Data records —

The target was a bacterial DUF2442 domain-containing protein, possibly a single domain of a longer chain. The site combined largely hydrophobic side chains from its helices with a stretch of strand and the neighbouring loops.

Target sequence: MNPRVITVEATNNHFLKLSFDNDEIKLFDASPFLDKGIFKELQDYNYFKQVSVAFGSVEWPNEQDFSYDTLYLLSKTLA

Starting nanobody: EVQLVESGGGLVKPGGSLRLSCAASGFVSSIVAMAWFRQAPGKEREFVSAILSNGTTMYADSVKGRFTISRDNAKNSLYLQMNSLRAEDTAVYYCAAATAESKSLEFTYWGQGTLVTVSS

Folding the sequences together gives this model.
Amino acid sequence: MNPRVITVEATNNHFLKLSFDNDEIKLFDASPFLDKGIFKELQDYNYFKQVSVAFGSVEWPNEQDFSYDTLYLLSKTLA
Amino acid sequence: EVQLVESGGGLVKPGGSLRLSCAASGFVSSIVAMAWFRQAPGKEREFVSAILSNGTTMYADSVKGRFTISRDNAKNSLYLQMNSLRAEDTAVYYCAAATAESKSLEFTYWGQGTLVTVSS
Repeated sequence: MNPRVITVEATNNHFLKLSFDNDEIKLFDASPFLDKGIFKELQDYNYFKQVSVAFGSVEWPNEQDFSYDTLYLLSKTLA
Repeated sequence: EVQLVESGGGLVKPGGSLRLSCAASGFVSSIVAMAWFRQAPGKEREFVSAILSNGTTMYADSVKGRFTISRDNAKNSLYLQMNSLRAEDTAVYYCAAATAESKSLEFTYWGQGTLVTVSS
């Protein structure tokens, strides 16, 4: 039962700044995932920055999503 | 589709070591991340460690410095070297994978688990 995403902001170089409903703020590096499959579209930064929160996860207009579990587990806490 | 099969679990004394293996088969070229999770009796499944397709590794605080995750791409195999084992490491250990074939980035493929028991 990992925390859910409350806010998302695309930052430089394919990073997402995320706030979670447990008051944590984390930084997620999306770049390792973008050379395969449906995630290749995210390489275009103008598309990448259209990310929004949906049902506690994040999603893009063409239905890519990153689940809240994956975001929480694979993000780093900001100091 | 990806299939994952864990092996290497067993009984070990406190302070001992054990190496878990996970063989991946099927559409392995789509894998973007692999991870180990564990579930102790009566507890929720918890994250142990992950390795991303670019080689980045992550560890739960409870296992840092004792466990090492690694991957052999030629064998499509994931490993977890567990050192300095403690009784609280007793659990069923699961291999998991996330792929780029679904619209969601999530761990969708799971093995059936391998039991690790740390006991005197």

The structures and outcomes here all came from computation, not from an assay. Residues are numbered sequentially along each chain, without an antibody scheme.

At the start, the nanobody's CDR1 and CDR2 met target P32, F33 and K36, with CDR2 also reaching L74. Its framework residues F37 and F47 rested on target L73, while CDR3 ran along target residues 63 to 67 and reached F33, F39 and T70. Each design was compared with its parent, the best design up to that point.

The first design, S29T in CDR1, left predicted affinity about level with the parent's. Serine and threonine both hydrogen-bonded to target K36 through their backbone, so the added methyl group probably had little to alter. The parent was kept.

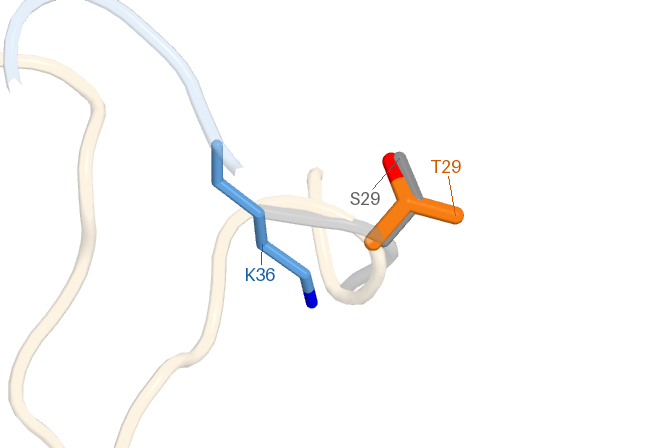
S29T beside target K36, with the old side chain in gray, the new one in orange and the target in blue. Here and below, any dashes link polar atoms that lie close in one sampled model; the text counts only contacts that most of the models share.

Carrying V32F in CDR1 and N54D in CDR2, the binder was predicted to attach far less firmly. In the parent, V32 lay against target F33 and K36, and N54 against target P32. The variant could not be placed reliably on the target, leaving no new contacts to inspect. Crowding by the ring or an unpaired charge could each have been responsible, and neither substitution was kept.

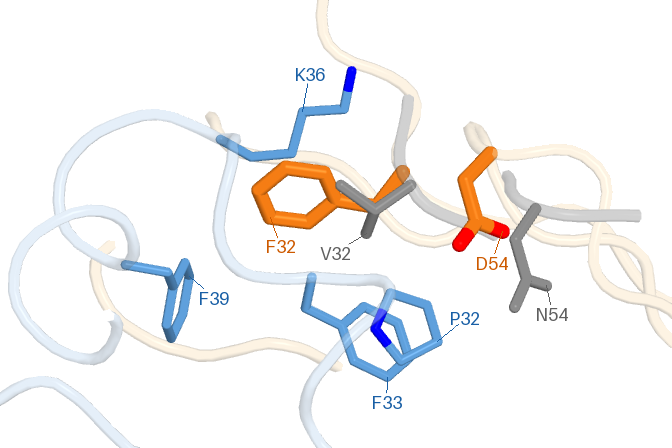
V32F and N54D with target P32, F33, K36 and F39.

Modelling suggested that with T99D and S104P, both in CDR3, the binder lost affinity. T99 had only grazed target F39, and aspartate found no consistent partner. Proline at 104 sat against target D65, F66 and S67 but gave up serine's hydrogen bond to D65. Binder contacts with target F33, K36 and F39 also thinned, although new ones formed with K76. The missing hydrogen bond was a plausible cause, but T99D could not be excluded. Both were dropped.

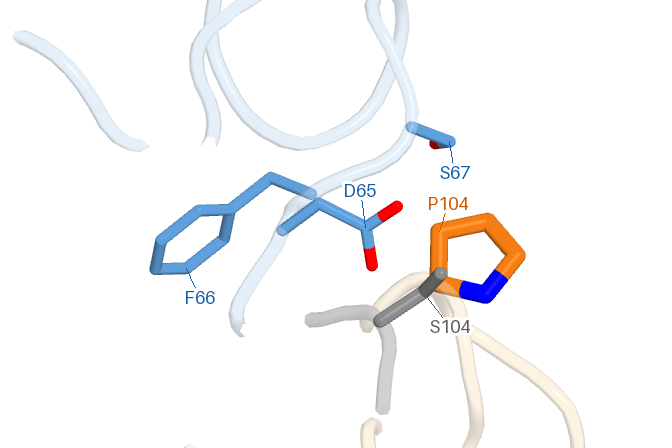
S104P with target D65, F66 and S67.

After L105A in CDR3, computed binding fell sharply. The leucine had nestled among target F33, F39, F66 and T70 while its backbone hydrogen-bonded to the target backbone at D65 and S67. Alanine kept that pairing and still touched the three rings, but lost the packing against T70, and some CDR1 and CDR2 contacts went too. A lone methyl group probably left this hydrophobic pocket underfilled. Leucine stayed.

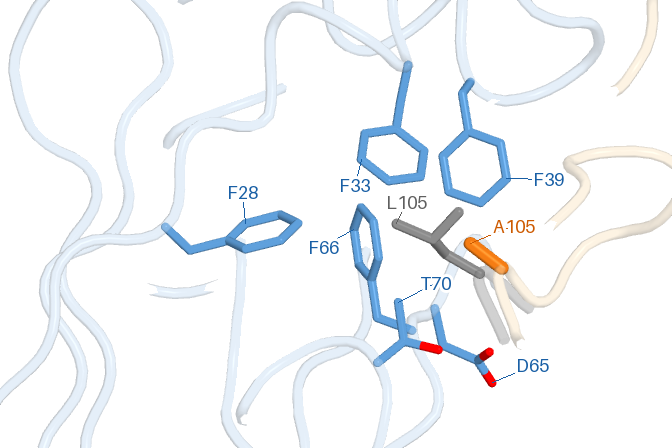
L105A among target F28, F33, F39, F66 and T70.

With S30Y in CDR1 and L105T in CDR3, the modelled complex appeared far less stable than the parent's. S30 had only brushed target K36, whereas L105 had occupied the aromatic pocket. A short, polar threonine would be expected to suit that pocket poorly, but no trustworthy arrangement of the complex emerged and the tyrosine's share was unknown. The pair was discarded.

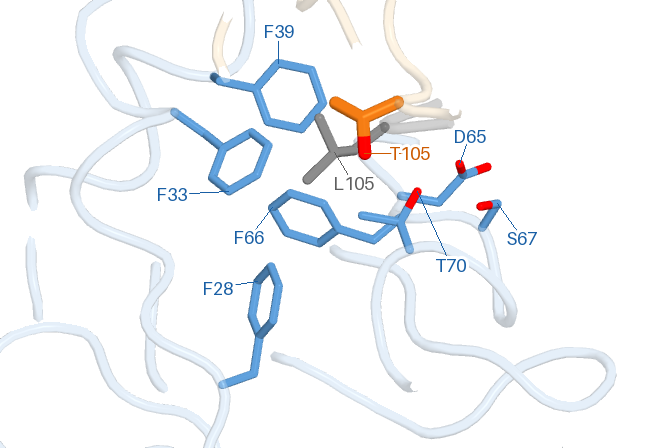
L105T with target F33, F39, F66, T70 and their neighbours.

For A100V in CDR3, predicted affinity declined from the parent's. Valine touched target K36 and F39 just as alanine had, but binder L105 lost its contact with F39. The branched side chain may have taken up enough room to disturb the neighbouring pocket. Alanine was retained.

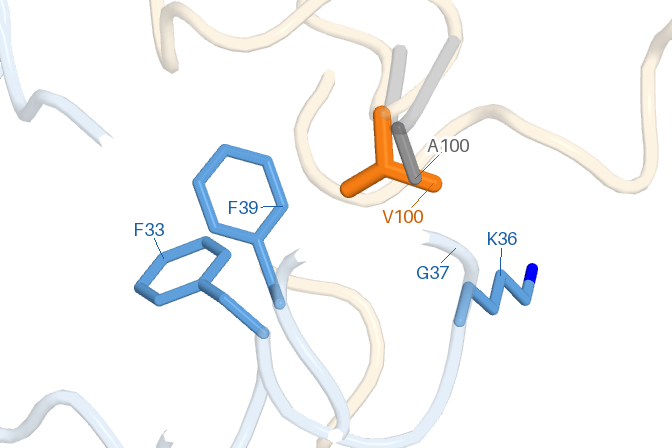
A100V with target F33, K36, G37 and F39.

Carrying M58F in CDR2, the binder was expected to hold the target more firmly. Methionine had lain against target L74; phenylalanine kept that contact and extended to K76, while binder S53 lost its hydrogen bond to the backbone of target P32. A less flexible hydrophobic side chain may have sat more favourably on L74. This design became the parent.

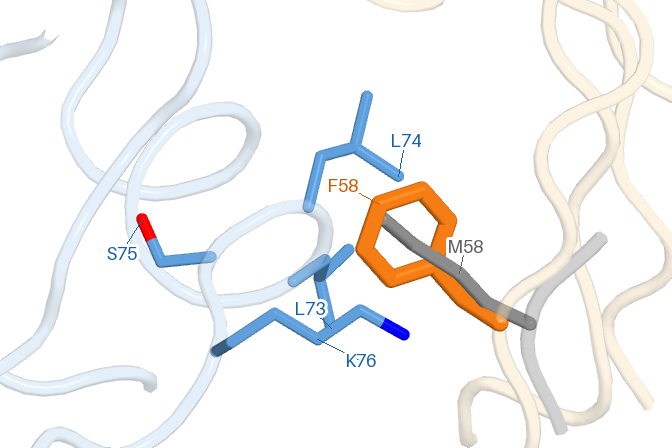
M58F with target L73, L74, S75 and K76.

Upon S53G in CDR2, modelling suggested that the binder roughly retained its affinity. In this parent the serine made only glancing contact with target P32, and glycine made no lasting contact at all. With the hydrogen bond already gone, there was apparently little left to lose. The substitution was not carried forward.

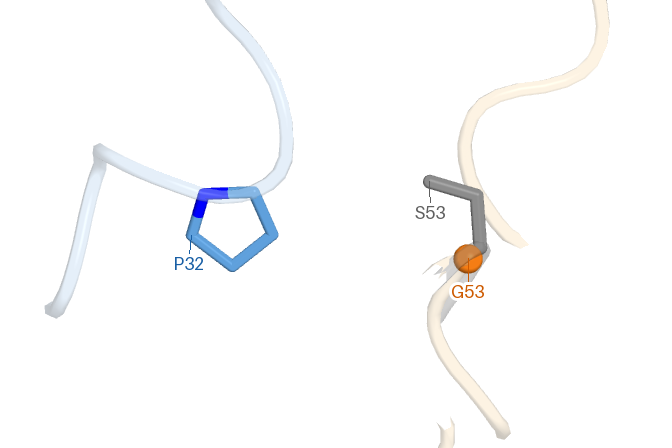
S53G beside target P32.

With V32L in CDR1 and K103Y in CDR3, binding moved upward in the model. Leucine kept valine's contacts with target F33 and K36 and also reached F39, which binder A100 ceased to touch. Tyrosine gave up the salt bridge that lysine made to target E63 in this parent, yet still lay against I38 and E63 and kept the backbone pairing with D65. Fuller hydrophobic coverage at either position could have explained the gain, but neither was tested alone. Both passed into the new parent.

What you are asked to do — Reproduce all of the data exactly, omitting each picture it holds.

Result for this exercise —
The target was a bacterial DUF2442 domain-containing protein, possibly a single domain of a longer chain. The site combined largely hydrophobic side chains from its helices with a stretch of strand and the neighbouring loops.

Target sequence: MNPRVITVEATNNHFLKLSFDNDEIKLFDASPFLDKGIFKELQDYNYFKQVSVAFGSVEWPNEQDFSYDTLYLLSKTLA

Starting nanobody: EVQLVESGGGLVKPGGSLRLSCAASGFVSSIVAMAWFRQAPGKEREFVSAILSNGTTMYADSVKGRFTISRDNAKNSLYLQMNSLRAEDTAVYYCAAATAESKSLEFTYWGQGTLVTVSS

Folding the sequences together gives this model.
Amino acid sequence: MNPRVITVEATNNHFLKLSFDNDEIKLFDASPFLDKGIFKELQDYNYFKQVSVAFGSVEWPNEQDFSYDTLYLLSKTLA
Amino acid sequence: EVQLVESGGGLVKPGGSLRLSCAASGFVSSIVAMAWFRQAPGKEREFVSAILSNGTTMYADSVKGRFTISRDNAKNSLYLQMNSLRAEDTAVYYCAAATAESKSLEFTYWGQGTLVTVSS
Repeated sequence: MNPRVITVEATNNHFLKLSFDNDEIKLFDASPFLDKGIFKELQDYNYFKQVSVAFGSVEWPNEQDFSYDTLYLLSKTLA
Repeated sequence: EVQLVESGGGLVKPGGSLRLSCAASGFVSSIVAMAWFRQAPGKEREFVSAILSNGTTMYADSVKGRFTISRDNAKNSLYLQMNSLRAEDTAVYYCAAATAESKSLEFTYWGQGTLVTVSS
């Protein structure tokens, strides 16, 4: 039962700044995932920055999503 | 589709070591991340460690410095070297994978688990 995403902001170089409903703020590096499959579209930064929160996860207009579990587990806490 | 099969679990004394293996088969070229999770009796499944397709590794605080995750791409195999084992490491250990074939980035493929028991 990992925390859910409350806010998302695309930052430089394919990073997402995320706030979670447990008051944590984390930084997620999306770049390792973008050379395969449906995630290749995210390489275009103008598309990448259209990310929004949906049902506690994040999603893009063409239905890519990153689940809240994956975001929480694979993000780093900001100091 | 990806299939994952864990092996290497067993009984070990406190302070001992054990190496878990996970063989991946099927559409392995789509894998973007692999991870180990564990579930102790009566507890929720918890994250142990992950390795991303670019080689980045992550560890739960409870296992840092004792466990090492690694991957052999030629064998499509994931490993977890567990050192300095403690009784609280007793659990069923699961291999998991996330792929780029679904619209969601999530761990969708799971093995059936391998039991690790740390006991005197």

The structures and outcomes here all came from computation, not from an assay. Residues are numbered sequentially along each chain, without an antibody scheme.

At the start, the nanobody's CDR1 and CDR2 met target P32, F33 and K36, with CDR2 also reaching L74. Its framework residues F37 and F47 rested on target L73, while CDR3 ran along target residues 63 to 67 and reached F33, F39 and T70. Each design was compared with its parent, the best design up to that point.

The first design, S29T in CDR1, left predicted affinity about level with the parent's. Serine and threonine both hydrogen-bonded to target K36 through their backbone, so the added methyl group probably had little to alter. The parent was kept.

S29T beside target K36, with the old side chain in gray, the new one in orange and the target in blue. Here and below, any dashes link polar atoms that lie close in one sampled model; the text counts only contacts that most of the models share.

Carrying V32F in CDR1 and N54D in CDR2, the binder was predicted to attach far less firmly. In the parent, V32 lay against target F33 and K36, and N54 against target P32. The variant could not be placed reliably on the target, leaving no new contacts to inspect. Crowding by the ring or an unpaired charge could each have been responsible, and neither substitution was kept.

V32F and N54D with target P32, F33, K36 and F39.

Modelling suggested that with T99D and S104P, both in CDR3, the binder lost affinity. T99 had only grazed target F39, and aspartate found no consistent partner. Proline at 104 sat against target D65, F66 and S67 but gave up serine's hydrogen bond to D65. Binder contacts with target F33, K36 and F39 also thinned, although new ones formed with K76. The missing hydrogen bond was a plausible cause, but T99D could not be excluded. Both were dropped.

S104P with target D65, F66 and S67.

After L105A in CDR3, computed binding fell sharply. The leucine had nestled among target F33, F39, F66 and T70 while its backbone hydrogen-bonded to the target backbone at D65 and S67. Alanine kept that pairing and still touched the three rings, but lost the packing against T70, and some CDR1 and CDR2 contacts went too. A lone methyl group probably left this hydrophobic pocket underfilled. Leucine stayed.

L105A among target F28, F33, F39, F66 and T70.

With S30Y in CDR1 and L105T in CDR3, the modelled complex appeared far less stable than the parent's. S30 had only brushed target K36, whereas L105 had occupied the aromatic pocket. A short, polar threonine would be expected to suit that pocket poorly, but no trustworthy arrangement of the complex emerged and the tyrosine's share was unknown. The pair was discarded.

L105T with target F33, F39, F66, T70 and their neighbours.

For A100V in CDR3, predicted affinity declined from the parent's. Valine touched target K36 and F39 just as alanine had, but binder L105 lost its contact with F39. The branched side chain may have taken up enough room to disturb the neighbouring pocket. Alanine was retained.

A100V with target F33, K36, G37 and F39.

Carrying M58F in CDR2, the binder was expected to hold the target more firmly. Methionine had lain against target L74; phenylalanine kept that contact and extended to K76, while binder S53 lost its hydrogen bond to the backbone of target P32. A less flexible hydrophobic side chain may have sat more favourably on L74. This design became the parent.

M58F with target L73, L74, S75 and K76.

Upon S53G in CDR2, modelling suggested that the binder roughly retained its affinity. In this parent the serine made only glancing contact with target P32, and glycine made no lasting contact at all. With the hydrogen bond already gone, there was apparently little left to lose. The substitution was not carried forward.

S53G beside target P32.

With V32L in CDR1 and K103Y in CDR3, binding moved upward in the model. Leucine kept valine's contacts with target F33 and K36 and also reached F39, which binder A100 ceased to touch. Tyrosine gave up the salt bridge that lysine made to target E63 in this parent, yet still lay against I38 and E63 and kept the backbone pairing with D65. Fuller hydrophobic coverage at either position could have explained the gain, but neither was tested alone. Both passed into the new parent.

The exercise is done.